No one would dispute that courage is at the core of any police officer. It takes a certain braveness to dress for a job in which every day is a mystery—people could go missing, be hurt, be fatally wounded—and one’s own life could be at risk of injury or worse.

For detective Eric Gunderson of the Washington State Patrol (WSP), that fearlessness extends to his department’s adoption and use of technology, where they regularly move beyond spec sheets to discover new and innovative ways to make technology work for them. For example, they once hung a Trimble TX5 laser scanner upside down through a sun roof to scan the inside of a car.
(It worked).

Det. Gunderson acquired this photo of damaged vehicles and rail cars with his UAV.

This level of comfort with advanced technological tools has come from years of asking “What if,” and a willingness—from the chief down—to embrace technology that can benefit both the WSP and the people it serves.

Laser scanners are now as common as radios for each of the WSP’s 15 detective units across the state—the scanners have been in the field for the past four years. And in 2017, they began adding Unmanned Aerial Vehicles (UAV) to their arsenal of technology.

Det. Gunderson operates the WSP’s Matrice 200 UAV.

“Whenever we acquire new equipment, my captain always says, ‘This technology is another tool in your toolbox,’” says Gunderson, the WSP’s technology liaison based in Tacoma. “So, if you need a Phillips [screwdriver], you’ve got one. If you need a flat head, you’ve got one. No one tool will solve all your needs. It’s important to get comfortable with many different tools both in the field and back in the office.”

Indeed, Gunderson’s penchant for experimentation has been key to becoming at ease with technology. Case in point: soon after acquiring their first UAV, Gunderson used Trimble RealWorks Forensics software to test the possibility of merging scan and UAV data of the same scene into one, integrated point cloud. It was not only a success; the integrated forensics view has become a formidable tool for accident reconstruction cases, which make up 65 percent of their responses.

Gunderson integrated scanning data and UAV photos into Trimble’s RealWorks software to create a 3D point cloud of the incident scene. In this view, orange markers indicate the location of each of the 82 set ups taken with the Trimble TX5.

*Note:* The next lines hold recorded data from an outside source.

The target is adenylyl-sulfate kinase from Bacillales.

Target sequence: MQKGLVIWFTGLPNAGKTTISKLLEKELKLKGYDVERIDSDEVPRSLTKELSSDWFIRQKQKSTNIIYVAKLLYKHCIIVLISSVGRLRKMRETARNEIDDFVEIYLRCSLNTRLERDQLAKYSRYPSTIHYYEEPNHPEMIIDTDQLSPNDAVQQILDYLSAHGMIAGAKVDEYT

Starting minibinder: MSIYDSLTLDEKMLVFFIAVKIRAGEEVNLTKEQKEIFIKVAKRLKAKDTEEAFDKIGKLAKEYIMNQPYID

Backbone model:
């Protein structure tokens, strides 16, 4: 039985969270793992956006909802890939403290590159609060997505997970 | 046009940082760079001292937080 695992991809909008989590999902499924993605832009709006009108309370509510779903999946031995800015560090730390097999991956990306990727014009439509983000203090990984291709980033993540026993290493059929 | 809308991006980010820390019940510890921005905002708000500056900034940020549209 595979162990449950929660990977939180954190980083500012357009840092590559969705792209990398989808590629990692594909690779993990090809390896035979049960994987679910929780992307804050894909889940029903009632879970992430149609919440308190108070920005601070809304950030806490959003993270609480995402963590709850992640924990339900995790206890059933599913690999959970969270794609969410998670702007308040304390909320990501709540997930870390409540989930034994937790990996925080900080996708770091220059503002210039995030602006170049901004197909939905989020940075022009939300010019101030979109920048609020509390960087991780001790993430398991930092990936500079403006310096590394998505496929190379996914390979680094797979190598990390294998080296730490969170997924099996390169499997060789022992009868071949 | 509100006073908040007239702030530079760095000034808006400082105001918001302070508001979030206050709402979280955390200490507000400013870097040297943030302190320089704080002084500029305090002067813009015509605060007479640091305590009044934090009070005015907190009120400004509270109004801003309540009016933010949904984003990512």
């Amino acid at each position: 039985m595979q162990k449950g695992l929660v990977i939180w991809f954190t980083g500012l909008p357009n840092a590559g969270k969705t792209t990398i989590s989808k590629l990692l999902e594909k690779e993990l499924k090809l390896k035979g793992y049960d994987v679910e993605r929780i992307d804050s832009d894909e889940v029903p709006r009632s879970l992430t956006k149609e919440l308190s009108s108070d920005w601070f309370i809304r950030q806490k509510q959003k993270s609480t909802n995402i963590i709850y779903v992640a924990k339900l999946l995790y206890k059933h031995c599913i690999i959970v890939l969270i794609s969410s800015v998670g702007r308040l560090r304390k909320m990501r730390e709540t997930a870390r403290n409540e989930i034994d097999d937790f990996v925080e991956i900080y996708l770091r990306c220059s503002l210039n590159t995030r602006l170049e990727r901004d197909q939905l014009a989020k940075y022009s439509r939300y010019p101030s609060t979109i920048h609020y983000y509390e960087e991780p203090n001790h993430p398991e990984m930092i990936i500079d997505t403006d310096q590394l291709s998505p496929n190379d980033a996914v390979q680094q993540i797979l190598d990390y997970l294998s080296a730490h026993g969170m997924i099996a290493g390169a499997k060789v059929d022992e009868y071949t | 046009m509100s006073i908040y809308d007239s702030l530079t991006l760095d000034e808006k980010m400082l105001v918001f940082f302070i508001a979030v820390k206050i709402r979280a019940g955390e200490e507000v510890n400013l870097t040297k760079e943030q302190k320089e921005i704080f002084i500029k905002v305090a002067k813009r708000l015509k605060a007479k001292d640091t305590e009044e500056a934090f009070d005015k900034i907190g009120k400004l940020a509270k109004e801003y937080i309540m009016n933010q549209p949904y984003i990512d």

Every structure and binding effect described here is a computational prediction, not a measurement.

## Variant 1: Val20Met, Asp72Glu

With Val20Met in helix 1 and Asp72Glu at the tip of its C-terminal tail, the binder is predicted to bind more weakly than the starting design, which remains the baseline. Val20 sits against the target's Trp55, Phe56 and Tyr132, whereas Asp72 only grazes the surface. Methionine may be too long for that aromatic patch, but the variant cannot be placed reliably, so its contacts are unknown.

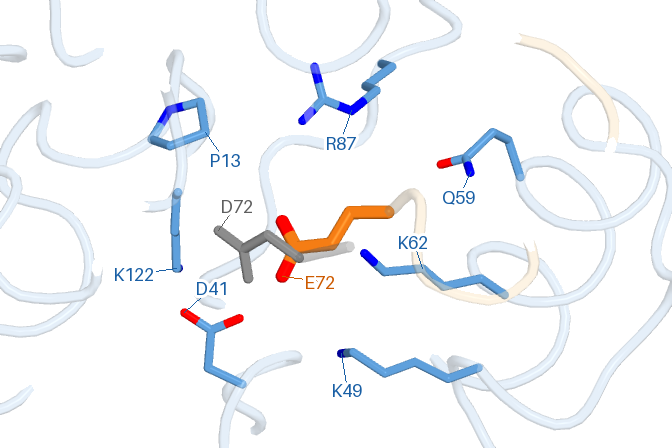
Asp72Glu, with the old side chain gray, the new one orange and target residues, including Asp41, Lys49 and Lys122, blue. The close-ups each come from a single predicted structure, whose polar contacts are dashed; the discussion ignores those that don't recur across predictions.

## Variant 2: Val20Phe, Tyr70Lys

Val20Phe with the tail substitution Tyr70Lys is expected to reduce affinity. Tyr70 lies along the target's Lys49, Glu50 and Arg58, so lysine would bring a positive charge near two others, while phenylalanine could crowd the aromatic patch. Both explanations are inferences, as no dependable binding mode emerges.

“Individually, both laser scanning and UAV have their strengths and benefits in the field,” says Gunderson. “But the ability to seamlessly combine the two different data sources into one point cloud gives us a complete 3D view from all sides of a crime scene. That is an additional and powerful forensics tool. The technological versatility we have makes us confident that we’ll be able to respond to any incident and investigate it thoroughly.”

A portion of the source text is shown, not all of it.